Мать, сходив на кухню, молча поставила перед отцом запотевший «спутник агитатора»:

– Так, Катя? Ведь больше ему не надо?

– Нет, не надо. Пока еще одну хорошую легенду не найдет, вообще пить не будет! Понял, папа?

– Понял, Катя… Да это мне пустяк… Легенду найти – не клад… Да за минуту!

– Минута пошла!

* * *

Наконец-то Шило и Жбан нашли пещеру – начало подземного хода.

– Ну, мы и поплутали! – покачал головой Шило.

– Не удивительно, – кивнул Жбан. – Всегда считалось место заколдованным… Вот и ходили по кругу! Смотри! – воскликнул Шило. – Тут еще чьи-то следы! Не наши с тобой, нет!

– Кто-то вышел из крепости!

– Кто? Про ход знаем только мы, Афанасич и Николай.

– Наверно, Афанасич-то и вышел!

– Слушай, давай, здесь светло и лишних нет, глянем, чем Чунгулай собирался Берке порадовать. …Ох ты, – перстень… мужской… золотой… С рубином! А что в мешочке?
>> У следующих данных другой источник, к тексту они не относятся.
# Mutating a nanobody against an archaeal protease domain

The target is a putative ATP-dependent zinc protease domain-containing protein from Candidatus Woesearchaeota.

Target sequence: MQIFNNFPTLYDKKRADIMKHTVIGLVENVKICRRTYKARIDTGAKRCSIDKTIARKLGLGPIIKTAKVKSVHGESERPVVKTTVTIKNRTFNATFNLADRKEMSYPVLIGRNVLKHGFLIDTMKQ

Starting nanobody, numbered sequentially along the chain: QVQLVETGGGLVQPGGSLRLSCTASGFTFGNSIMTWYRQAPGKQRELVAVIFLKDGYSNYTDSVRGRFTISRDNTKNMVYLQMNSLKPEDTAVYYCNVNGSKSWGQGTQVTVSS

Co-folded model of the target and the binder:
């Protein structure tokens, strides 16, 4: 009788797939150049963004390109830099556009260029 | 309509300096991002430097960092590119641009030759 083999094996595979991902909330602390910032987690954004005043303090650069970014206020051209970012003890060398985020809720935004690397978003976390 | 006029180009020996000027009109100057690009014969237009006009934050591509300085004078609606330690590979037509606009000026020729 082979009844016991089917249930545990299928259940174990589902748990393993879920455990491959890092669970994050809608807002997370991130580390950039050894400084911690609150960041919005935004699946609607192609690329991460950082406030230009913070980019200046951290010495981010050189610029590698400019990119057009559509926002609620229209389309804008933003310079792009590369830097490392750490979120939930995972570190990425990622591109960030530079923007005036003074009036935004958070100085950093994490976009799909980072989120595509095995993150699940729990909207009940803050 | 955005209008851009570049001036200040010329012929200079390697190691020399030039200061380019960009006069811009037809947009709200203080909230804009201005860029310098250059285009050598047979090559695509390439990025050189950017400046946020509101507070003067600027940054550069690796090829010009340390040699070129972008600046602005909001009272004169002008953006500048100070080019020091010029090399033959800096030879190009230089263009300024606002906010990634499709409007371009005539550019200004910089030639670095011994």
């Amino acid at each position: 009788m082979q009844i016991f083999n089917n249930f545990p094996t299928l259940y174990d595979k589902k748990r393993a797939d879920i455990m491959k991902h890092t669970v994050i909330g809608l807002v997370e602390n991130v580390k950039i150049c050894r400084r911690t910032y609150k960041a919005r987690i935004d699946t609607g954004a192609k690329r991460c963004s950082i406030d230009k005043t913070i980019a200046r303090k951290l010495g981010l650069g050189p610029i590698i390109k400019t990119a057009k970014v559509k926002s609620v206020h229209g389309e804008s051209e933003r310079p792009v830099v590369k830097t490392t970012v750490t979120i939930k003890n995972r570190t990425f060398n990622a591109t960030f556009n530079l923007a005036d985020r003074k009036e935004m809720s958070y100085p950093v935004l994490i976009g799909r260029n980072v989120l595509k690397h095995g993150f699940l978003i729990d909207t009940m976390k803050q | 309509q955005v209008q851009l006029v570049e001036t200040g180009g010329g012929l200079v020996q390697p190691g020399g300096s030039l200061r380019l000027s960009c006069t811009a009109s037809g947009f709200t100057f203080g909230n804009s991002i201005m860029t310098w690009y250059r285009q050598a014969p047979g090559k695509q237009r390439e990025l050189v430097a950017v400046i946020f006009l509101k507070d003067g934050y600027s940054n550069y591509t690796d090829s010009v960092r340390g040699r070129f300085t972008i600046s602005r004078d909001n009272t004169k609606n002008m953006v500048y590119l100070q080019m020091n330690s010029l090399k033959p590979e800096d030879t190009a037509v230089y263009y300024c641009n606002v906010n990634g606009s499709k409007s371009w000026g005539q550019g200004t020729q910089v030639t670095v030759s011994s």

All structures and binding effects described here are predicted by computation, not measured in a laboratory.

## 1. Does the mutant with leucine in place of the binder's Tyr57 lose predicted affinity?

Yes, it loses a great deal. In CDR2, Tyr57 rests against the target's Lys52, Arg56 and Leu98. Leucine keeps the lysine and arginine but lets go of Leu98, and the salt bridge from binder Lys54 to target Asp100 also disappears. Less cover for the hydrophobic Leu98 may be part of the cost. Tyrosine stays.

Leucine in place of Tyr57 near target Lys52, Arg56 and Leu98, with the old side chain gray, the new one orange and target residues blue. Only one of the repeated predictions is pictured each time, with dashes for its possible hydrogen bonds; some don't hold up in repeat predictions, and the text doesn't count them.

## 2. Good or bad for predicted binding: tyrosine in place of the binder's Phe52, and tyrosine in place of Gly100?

В мешочке – то ли просмоленном, то ли навощенном – был поражающий красотой женский гарнитур: ожерелье самоцветное, серьги чернь-золота, кольцо женское изумительное и браслет красоты-богатства, ценности неописуемой.
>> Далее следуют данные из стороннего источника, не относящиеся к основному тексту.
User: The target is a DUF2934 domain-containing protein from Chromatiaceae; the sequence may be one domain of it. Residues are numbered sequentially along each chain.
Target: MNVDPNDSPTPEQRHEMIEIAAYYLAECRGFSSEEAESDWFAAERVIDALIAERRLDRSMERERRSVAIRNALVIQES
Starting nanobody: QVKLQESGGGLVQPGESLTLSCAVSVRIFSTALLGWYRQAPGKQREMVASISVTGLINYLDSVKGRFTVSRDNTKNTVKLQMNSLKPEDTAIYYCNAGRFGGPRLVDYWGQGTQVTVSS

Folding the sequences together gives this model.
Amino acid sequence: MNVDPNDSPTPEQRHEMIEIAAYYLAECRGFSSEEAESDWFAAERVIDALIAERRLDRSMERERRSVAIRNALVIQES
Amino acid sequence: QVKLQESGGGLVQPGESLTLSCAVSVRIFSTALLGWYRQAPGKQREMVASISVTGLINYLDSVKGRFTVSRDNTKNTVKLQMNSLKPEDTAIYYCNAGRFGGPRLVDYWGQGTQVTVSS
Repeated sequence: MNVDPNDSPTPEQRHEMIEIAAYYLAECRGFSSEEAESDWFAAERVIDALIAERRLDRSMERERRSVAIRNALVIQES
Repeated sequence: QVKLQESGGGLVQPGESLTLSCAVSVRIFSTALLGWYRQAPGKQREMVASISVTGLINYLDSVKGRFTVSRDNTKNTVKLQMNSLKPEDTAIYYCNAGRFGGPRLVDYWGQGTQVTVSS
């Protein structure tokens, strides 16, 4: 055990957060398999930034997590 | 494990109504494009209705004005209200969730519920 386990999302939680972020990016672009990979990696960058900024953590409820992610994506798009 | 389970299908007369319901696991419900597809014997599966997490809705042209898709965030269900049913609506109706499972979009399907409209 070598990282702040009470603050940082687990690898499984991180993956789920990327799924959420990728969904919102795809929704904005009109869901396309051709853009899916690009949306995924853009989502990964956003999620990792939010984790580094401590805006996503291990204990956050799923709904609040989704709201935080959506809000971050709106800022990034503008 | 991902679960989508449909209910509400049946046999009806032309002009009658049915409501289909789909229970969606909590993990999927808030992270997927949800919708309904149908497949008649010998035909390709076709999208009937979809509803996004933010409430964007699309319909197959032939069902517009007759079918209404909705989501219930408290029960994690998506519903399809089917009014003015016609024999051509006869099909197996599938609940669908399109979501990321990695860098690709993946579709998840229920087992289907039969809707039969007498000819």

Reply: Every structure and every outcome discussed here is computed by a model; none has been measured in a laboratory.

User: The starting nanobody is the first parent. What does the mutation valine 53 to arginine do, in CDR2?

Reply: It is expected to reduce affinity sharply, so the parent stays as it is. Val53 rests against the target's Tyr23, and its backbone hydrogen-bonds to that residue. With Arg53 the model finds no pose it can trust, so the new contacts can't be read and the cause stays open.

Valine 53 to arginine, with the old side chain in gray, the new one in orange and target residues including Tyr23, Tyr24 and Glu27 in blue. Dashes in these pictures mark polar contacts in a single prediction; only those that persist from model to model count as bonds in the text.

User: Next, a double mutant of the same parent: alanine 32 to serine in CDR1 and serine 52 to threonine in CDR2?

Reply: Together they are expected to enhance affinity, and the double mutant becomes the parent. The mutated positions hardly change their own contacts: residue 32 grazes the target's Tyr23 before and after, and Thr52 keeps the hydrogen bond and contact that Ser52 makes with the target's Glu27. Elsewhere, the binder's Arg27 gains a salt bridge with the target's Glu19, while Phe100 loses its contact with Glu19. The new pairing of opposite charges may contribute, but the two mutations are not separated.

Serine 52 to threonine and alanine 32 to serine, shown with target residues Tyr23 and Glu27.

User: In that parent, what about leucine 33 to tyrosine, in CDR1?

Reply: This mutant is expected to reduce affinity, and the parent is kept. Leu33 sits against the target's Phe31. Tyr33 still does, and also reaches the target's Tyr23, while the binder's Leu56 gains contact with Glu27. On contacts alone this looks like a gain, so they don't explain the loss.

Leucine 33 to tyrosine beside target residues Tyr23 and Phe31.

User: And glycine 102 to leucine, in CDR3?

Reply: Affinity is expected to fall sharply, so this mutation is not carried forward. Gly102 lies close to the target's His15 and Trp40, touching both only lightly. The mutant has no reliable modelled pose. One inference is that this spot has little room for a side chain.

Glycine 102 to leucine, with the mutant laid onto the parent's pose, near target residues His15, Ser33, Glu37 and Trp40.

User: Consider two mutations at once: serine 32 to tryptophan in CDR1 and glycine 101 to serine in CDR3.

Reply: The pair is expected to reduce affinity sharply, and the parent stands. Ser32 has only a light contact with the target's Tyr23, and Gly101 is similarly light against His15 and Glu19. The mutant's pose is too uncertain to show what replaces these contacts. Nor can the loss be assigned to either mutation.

Драгоценности были усыпаны голубыми камнями, горящими на солнце лунным светом… Это были редчайшие в природе голубые бриллианты, но ни Жбан, ни Шило этого, конечно, не знали.
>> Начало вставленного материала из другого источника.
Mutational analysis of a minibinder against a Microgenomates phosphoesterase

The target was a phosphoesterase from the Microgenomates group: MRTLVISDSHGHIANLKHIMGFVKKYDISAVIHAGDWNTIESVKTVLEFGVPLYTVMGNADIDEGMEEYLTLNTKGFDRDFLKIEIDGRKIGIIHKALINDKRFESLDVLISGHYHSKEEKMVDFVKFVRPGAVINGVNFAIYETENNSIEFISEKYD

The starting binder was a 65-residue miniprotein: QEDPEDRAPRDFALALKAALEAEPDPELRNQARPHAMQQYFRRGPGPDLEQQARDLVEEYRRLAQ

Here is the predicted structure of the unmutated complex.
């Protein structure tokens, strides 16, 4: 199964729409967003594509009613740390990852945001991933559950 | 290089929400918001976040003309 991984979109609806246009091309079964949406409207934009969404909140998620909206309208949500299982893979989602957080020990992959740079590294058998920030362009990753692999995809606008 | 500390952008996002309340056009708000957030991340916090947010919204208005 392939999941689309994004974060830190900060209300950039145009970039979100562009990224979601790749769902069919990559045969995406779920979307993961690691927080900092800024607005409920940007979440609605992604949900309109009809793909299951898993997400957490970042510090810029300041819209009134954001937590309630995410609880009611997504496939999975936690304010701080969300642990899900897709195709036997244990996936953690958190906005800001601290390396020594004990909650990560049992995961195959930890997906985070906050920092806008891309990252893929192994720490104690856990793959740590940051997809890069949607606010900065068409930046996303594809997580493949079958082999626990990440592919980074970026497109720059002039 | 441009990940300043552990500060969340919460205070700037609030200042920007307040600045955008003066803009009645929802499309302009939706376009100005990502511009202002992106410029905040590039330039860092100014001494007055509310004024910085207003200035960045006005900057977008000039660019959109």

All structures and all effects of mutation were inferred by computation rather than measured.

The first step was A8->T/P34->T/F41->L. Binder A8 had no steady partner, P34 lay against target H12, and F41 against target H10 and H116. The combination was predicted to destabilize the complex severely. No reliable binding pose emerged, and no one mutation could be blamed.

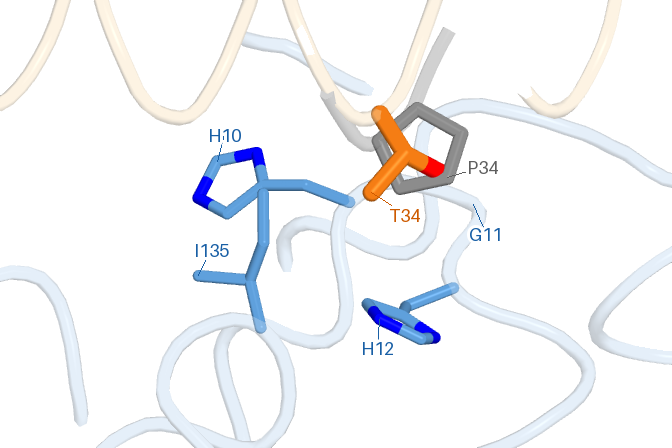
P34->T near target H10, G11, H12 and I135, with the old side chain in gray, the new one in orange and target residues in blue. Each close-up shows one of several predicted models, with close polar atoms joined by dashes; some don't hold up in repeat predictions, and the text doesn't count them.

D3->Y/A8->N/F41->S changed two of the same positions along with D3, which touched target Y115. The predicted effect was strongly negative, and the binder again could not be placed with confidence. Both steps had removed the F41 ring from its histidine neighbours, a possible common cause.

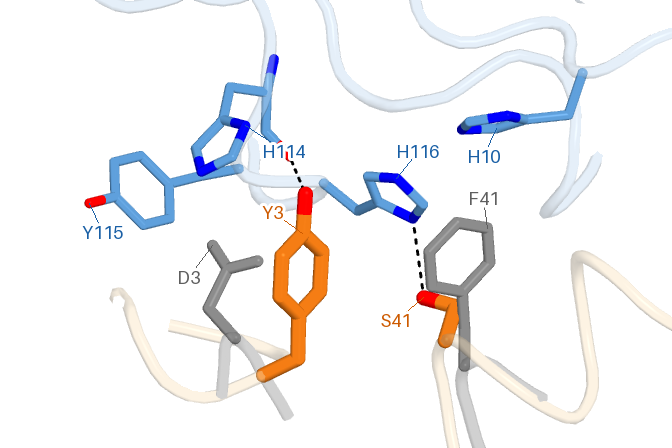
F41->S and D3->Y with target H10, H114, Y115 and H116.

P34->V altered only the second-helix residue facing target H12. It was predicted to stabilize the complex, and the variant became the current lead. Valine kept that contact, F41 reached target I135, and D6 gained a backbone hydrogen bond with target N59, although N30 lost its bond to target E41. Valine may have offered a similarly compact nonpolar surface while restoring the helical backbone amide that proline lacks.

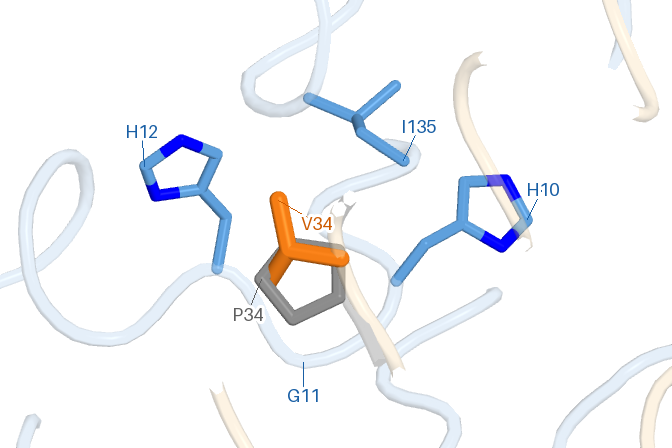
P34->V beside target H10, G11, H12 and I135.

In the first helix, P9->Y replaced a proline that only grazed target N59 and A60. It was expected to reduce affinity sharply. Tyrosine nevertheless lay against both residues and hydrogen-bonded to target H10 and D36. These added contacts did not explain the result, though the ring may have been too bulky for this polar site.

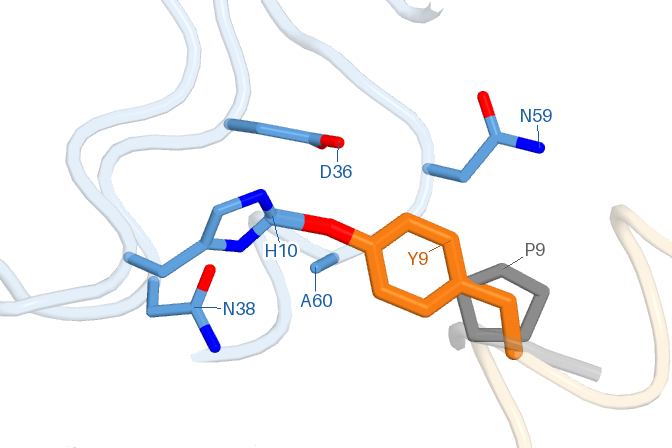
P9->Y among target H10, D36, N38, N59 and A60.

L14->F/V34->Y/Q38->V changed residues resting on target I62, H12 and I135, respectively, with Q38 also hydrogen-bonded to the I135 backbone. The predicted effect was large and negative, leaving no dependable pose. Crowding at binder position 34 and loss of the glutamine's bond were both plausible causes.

Камни были закреплены, вкраплены в узор филигранной работы, представляющий собой неведомые письмена.

– Да-а-а-а… – ошарашенно протянул Жбан. – Вот добыча, так добыча.

Освобожденные пленницы молча смотрели на драгоценности, потрясенные невиданной красотой и работой.

– Радоваться надо! – подмигнул им Шило. – Вы сами еще краше этого, – раз шли единым даром, понимаете?

– Да мы-то что… – робко сказала одна. – А тут один камушек, небось, целой деревни стоит…

– Вот не умеете вы себя ценить, девки! Просто обидно. …Ну, проходите. – Шило указал девицам на вход в пещеру. – Здесь темновато, но не бойтесь. Они – деревню стоят, а вы – каждая – дороже княжества!

* * *

– Ты хорошо меня слышишь, темник Чунгулай? – Шалык улыбнулся недоброй улыбкой. – Или тебе следует прочистить уши, заросшие мхом под сенью этих могучих деревьев, хранящих покой твоих воинов и их повелителя? Ты послал гонцов лучезарному Берке с вестью о том, что деревня растоптана и сожжена… Но это не так, как мы видим. Кто ответит за ложное донесение? На чьи головы ляжет позор этой лжи? А, Чунгулай?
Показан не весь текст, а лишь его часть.